**ASSIGNED TASK:** Look through the material that follows and show every line with the string "binder".

###

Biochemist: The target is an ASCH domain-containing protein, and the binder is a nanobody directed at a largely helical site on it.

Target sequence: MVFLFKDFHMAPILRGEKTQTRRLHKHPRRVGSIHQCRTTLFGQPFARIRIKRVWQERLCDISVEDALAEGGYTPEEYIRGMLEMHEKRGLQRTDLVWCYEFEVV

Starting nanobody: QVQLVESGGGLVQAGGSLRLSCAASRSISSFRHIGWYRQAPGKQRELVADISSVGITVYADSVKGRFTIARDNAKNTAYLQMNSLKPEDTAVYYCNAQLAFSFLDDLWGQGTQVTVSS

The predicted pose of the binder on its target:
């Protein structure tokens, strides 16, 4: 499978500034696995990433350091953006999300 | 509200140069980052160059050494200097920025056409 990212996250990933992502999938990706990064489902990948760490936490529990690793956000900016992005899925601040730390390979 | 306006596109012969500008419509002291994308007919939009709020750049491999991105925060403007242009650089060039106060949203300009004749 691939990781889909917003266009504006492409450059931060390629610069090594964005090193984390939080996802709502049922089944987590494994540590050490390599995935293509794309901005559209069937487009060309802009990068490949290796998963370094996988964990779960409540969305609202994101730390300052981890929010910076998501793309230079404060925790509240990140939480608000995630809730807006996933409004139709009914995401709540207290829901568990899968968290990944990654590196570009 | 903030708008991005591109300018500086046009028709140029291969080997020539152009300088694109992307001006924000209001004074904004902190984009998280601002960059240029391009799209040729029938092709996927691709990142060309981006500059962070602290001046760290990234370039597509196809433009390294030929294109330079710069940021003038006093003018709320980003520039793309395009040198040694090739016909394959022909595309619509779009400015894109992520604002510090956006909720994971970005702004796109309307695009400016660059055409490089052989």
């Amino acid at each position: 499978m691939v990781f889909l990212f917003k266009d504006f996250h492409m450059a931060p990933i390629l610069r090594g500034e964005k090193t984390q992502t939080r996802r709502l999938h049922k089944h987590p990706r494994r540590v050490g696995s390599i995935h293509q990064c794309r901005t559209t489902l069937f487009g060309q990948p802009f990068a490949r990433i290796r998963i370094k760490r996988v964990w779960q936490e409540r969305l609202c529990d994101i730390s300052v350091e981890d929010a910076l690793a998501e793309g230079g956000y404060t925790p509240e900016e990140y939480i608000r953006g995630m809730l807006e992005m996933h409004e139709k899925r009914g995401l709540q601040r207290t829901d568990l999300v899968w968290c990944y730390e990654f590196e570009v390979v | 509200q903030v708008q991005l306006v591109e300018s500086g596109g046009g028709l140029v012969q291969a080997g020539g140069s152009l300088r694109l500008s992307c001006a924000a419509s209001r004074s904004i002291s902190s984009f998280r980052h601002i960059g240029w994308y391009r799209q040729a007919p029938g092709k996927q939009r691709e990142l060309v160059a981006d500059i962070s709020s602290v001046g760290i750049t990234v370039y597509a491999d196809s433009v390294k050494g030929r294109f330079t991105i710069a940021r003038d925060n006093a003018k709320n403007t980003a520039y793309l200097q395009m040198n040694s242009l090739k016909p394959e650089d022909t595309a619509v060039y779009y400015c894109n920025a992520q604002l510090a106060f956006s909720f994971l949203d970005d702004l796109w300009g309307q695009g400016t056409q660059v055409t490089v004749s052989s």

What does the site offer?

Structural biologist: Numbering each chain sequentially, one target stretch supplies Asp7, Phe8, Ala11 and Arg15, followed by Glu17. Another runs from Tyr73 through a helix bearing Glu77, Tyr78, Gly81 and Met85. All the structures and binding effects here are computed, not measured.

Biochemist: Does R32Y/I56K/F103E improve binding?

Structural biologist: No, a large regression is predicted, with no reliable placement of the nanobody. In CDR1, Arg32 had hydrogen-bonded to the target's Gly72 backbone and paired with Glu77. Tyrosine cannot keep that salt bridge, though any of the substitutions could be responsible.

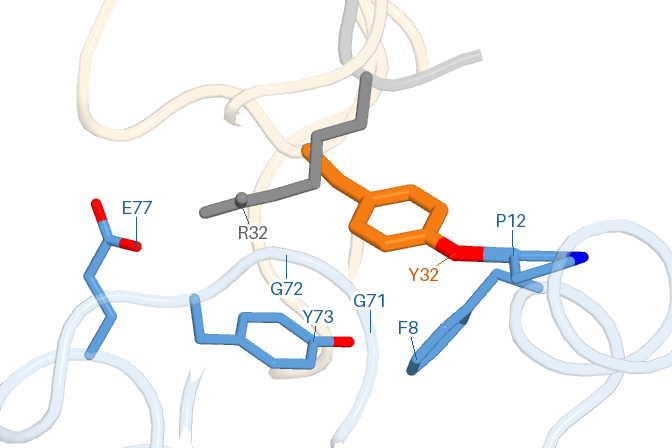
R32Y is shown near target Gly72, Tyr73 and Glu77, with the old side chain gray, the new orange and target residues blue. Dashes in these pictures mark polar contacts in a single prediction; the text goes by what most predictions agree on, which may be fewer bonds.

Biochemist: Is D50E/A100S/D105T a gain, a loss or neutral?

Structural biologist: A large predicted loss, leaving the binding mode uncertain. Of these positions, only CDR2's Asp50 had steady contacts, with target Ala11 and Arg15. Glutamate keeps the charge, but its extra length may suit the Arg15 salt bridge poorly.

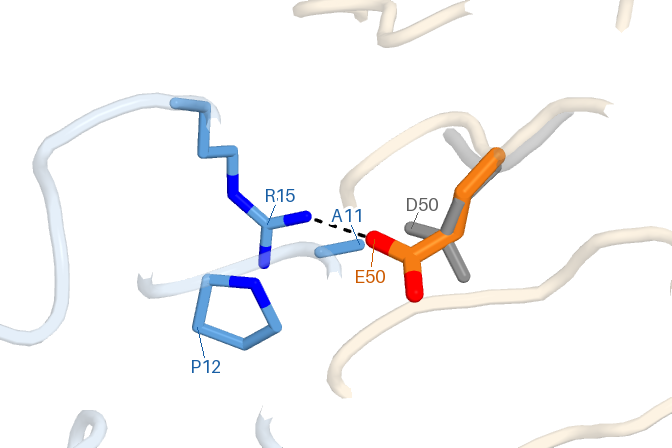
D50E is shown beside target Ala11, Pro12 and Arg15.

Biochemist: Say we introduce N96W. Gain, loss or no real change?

###

**THE COMPLETED TASK:**
Biochemist: The target is an ASCH domain-containing protein, and the binder is a nanobody directed at a largely helical site on it.
The predicted pose of the binder on its target:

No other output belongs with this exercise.